Efficient thick-film OSCs were realized by leveraging enlarged exciton diffusion in a mixed acceptor phase (BTP-eC9:L8-BO-F) and by implementing LBL processing to produce graded vertical phase separation. The approach yielded 17.31% PCE at 300 nm (certified 16.9%) and 15.21% at 500 nm, with enhanced J_sc and FF, reduced trap-assisted recombination, improved molecular order, and lower non-radiative voltage losses. The material selection criteria—(1) efficient energy transfer between NFAs and (2) increased crystallinity upon mixing—were validated in an additional system (Y6:Y6-F), achieving 15.42% at 300 nm and 14.70% at 500 nm with LBL. These findings provide a generalizable pathway to high-performance, manufacturable thick-film OSCs.
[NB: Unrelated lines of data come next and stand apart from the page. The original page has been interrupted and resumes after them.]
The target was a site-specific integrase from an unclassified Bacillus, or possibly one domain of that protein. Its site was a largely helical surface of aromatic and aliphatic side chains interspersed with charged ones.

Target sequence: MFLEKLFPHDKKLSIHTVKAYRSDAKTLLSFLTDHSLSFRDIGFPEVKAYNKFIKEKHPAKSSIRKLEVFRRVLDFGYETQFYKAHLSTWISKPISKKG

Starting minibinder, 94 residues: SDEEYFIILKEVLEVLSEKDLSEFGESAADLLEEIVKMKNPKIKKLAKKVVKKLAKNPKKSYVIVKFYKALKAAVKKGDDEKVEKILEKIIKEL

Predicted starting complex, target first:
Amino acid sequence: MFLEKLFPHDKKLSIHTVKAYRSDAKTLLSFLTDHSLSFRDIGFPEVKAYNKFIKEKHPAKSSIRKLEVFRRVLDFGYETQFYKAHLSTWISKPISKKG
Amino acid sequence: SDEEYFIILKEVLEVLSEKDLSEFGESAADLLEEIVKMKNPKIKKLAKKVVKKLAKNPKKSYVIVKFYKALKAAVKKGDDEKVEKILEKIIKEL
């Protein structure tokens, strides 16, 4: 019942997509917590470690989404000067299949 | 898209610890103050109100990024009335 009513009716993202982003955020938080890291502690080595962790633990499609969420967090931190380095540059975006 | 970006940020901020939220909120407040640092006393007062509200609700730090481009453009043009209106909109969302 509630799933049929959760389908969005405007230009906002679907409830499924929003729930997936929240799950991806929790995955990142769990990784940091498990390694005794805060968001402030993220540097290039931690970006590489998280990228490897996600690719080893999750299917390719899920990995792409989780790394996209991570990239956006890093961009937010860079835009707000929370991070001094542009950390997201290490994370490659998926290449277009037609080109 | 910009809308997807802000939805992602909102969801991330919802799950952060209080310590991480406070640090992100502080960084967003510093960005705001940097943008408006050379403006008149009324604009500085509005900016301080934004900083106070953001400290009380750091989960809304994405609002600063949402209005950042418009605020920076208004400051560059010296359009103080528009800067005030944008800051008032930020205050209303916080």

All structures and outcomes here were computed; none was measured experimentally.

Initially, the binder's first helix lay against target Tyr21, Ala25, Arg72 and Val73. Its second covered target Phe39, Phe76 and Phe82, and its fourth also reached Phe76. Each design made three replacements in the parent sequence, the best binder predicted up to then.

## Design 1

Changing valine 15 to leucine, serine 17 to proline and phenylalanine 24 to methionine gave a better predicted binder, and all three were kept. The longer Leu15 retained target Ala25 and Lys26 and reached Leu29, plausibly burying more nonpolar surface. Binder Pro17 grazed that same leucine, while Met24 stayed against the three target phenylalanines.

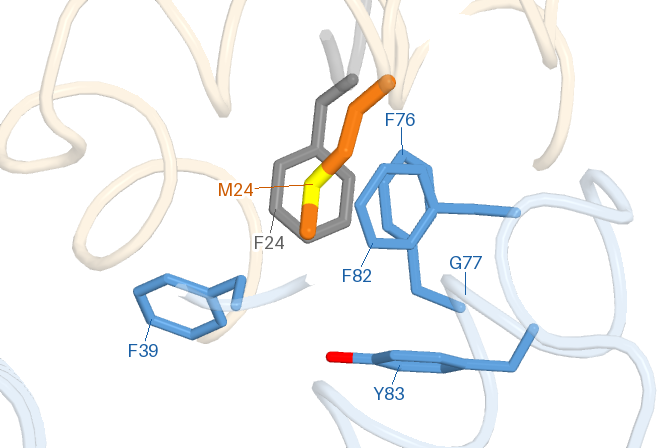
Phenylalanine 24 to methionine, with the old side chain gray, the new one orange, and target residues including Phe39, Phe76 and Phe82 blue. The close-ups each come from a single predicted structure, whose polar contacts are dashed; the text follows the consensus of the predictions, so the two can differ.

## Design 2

Future work could explore broader donor/acceptor combinations satisfying the criteria, optimize LBL/blade-coating for roll-to-roll processes, and enhance long-term operational stability.

- The demonstrations focus on specific donor/acceptor systems (PM6 with BTP-eC9/L8-BO-F and Y6/Y6-F) and a single device architecture; generality to other material sets and architectures remains to be proven experimentally. - Despite improved retention, PCE still decreases with thickness (e.g., FF reduction at 500 nm), indicating remaining transport/recombination constraints in very thick films. - Photostability assessments showed modest T80 values (127–152 h) under continuous illumination, and long-term operational stability under varied environmental conditions was not extensively studied. - Processing was performed by spin-coating under controlled lab conditions; translation to industrial roll-to-roll deposition may require further optimization of morphology control and solvent systems.